We may also mention a very recent paper [12] related to this research line.

The factors of the product forcing $\mathbb{P}\in \mathbf{L}$ in [1] are forcing notions that consist of perfect trees in $2^{<\omega }.$ Therefore, $\mathbb{P}\subseteq {\mathbf{L}}_{{\omega }_1}$, and, in fact, $\mathbb{P}$ is a definable class in ${\mathbf{L}}_{{\omega }_1}$, and a CCC forcing. (We recall that a partially ordered set or class P satisfies CCC, or the countable chain condition, if every antichain $A\subseteq P$ is at most countable.) Thus, we may think about treating $\mathbb{P}$ as a class-forcing over ${\mathbf{L}}_{{\omega }_1}$. Yet, there is a serious obstacle noted in Section 31 in [1]: the construction of $\mathbb{P}$ involves a ${\diamond }_{{\omega }_1}$-sequence, which goes on in ${\mathbf{L}}_{{\omega }_2}$ rather than ${\mathbf{L}}_{{\omega }_1}$. We overcome this difficulty in this paper.

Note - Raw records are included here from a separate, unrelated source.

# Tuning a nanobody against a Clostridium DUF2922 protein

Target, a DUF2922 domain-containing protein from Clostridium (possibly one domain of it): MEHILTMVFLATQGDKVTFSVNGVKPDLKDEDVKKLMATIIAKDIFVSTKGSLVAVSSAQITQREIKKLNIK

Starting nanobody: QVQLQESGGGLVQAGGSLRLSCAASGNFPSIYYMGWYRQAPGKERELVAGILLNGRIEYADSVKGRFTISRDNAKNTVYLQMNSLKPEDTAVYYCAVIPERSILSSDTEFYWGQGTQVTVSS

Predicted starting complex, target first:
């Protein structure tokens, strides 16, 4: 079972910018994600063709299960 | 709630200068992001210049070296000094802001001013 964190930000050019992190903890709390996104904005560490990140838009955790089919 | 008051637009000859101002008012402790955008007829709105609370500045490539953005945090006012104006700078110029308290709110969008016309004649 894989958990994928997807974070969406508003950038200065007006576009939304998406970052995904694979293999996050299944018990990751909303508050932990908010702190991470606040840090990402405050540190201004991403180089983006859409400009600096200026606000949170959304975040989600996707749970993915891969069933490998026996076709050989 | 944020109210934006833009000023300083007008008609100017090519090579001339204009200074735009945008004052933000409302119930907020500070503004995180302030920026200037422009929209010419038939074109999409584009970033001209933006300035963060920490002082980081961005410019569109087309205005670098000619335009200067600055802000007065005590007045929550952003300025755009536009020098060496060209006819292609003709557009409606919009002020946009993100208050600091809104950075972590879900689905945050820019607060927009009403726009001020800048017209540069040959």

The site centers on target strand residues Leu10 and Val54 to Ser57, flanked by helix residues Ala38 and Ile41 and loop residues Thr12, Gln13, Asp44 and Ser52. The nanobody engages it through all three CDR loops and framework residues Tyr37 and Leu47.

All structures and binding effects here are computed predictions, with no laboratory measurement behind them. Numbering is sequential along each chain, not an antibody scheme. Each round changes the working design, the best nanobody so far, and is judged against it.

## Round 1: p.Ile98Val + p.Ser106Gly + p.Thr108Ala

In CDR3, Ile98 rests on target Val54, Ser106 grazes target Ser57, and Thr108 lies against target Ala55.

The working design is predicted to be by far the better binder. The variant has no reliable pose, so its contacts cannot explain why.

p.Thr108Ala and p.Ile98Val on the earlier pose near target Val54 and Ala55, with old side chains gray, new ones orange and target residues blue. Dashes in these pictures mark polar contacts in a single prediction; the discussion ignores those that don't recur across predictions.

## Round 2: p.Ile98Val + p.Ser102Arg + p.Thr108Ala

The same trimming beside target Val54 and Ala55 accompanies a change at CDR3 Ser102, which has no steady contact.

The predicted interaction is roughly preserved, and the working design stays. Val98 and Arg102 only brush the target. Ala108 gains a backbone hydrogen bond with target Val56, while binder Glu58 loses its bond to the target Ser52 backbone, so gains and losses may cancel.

We make use of a recent construction of definable-⋄ sequences by Enayat and Hamkins [13], to obtain a definable-${\diamond }_{{\omega }_1}$ sequence inside ${\mathbf{L}}_{{\omega }_1}$ (Theorem 4), or rather by means of

$${\mathbf{ZFC}}_{\mathbf{lc}}^{-}:={\mathbf{ZFC}}^{-}+\mathrm{all}\mathrm{sets}\mathrm{are}\mathrm{constructible}\mathrm{and}\mathrm{countable},$$

(1)

a theory known to be equiconsistent with ${\mathbf{PA}}_2$ and to have ${\mathbf{L}}_{{\omega }_1}$ (more exactly, ${\mathbf{L}}_{{\omega }_1^{\mathbf{L}}}$) as a natural model. The upper minus stands for the absence of the Power Sets axiom, whereas l and c in the lower index stand for the constructibility ($\mathbf{L}$) and countability.

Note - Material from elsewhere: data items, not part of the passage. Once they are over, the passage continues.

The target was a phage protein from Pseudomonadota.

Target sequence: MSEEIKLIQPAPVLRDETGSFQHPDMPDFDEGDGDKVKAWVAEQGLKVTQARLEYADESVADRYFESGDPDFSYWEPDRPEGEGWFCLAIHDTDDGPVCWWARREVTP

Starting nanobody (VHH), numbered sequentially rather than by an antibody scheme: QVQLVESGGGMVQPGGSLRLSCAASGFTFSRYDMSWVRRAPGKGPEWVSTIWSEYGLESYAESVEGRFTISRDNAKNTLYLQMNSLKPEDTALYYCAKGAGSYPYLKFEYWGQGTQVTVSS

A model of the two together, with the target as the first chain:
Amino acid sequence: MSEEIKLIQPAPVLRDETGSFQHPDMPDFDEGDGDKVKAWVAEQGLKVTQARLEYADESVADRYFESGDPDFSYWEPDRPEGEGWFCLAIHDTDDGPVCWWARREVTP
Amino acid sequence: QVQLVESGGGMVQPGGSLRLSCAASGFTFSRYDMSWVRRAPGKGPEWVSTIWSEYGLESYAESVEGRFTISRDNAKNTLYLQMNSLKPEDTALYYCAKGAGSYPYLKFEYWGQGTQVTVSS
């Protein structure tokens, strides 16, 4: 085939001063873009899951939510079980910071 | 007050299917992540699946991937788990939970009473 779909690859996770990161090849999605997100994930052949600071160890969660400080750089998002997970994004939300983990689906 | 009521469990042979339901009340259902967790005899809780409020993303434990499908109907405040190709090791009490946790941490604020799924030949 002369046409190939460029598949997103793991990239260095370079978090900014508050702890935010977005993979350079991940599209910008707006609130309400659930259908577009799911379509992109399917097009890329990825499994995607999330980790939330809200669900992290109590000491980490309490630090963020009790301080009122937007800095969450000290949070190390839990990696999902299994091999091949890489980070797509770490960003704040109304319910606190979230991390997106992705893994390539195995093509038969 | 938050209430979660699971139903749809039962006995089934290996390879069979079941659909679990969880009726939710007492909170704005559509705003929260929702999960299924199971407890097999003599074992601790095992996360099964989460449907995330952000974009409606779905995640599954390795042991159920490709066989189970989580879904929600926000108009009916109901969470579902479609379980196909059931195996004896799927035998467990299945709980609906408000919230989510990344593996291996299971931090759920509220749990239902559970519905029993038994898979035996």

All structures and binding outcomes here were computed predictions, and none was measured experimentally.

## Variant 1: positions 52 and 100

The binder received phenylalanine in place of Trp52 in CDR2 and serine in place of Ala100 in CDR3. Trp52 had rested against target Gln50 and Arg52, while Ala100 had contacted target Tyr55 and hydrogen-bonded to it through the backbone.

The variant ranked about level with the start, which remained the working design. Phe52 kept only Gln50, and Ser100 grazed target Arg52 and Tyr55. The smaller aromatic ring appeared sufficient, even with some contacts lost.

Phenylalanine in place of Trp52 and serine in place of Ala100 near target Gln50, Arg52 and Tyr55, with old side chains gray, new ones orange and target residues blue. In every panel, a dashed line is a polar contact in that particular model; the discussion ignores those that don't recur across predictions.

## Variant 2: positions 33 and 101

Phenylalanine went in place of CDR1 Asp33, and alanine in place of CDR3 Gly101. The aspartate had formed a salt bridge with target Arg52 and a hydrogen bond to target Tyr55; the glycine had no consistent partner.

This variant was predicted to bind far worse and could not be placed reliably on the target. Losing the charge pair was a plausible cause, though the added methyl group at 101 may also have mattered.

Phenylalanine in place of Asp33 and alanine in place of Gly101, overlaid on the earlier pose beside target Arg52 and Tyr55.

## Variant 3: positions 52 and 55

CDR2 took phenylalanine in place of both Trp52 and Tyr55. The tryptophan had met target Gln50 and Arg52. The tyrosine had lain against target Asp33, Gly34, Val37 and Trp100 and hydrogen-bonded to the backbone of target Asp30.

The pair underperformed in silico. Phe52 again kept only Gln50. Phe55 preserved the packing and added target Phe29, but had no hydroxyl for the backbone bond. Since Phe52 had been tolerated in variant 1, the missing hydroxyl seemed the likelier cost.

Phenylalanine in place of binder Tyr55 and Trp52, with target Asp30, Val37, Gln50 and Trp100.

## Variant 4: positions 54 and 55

Adapting the whole structure of the proof of Theorem 1 in [1], we introduce $\mathbb{P}$ here as a definable class forcing in ${\mathbf{ZFC}}_{\mathbf{lc}}^{-}$ satisfying the definable CCC. Then we use the class forcing theory of S. D. Friedman [14,15], developed by Antos and Gitman [16] to be applicable over ${\mathbf{ZFC}}^{-}$, and check that $\mathbb{P}$-generic extensions of a ${\mathbf{ZFC}}_{\mathbf{lc}}^{-}$ universe satisfy $\left({\mathrm{A}}_{\mathbb{n}}\right)$ ∧ $\left({\mathrm{B}}_{\mathbb{n}}\right)$ above.

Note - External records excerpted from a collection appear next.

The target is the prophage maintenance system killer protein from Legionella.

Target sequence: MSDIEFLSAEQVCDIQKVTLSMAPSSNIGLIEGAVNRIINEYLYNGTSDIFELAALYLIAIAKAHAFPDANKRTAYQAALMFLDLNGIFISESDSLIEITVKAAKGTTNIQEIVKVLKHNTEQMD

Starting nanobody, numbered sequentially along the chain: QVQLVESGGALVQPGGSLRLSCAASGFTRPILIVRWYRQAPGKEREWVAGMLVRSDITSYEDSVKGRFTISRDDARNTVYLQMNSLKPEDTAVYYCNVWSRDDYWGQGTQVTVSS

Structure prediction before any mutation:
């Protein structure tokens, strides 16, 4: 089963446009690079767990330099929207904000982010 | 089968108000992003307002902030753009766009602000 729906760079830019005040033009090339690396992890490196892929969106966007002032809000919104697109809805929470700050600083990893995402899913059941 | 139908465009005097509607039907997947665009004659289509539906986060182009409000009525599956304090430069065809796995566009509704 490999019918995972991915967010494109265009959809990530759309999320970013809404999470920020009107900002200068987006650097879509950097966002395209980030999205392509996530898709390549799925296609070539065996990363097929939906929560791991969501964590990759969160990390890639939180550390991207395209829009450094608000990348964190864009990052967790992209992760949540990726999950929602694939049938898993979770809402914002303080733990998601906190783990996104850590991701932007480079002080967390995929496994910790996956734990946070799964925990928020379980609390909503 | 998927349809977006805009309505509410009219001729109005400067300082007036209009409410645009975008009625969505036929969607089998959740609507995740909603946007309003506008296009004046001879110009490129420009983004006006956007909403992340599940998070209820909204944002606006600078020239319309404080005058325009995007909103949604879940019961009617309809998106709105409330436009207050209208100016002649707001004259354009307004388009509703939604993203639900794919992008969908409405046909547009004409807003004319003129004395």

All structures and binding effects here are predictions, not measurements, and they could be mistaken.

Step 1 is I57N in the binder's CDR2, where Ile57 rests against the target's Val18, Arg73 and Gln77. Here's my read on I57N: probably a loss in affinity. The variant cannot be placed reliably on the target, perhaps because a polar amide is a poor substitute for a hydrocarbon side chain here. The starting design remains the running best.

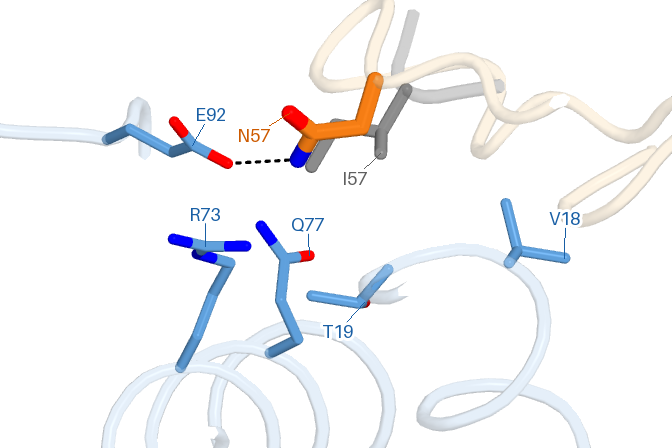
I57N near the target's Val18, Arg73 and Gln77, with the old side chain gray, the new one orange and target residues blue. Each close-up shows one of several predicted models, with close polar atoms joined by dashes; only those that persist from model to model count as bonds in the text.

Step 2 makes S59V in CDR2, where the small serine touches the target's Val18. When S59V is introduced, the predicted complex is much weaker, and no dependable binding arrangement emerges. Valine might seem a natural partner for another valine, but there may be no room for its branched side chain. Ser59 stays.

The final reduction to ${\mathbf{PA}}_2$ will be based on the equiconsistency of ${\mathbf{PA}}_2$, ${\mathbf{ZFC}}^{-}$, and ${\mathbf{ZFC}}_{\mathbf{lc}}^{-}$, see Section 8. This is how the proof of Theorem 2 is organized in this paper. We will freely use the notation and results of the previous article [1] in the course of the proof.

3. On Power-Less Set Theory

Recall that $\mathrm{HC}$ is the set of all hereditarily countable sets. Thus, $X\in \mathrm{HC}$ if the transitive closure $\mathrm{TC}\left(X\right)$ is at most countable. Note that $\mathrm{HC}={\mathbf{L}}_{{\omega }_1}$ under $\mathbf{V}=\mathbf{L}$.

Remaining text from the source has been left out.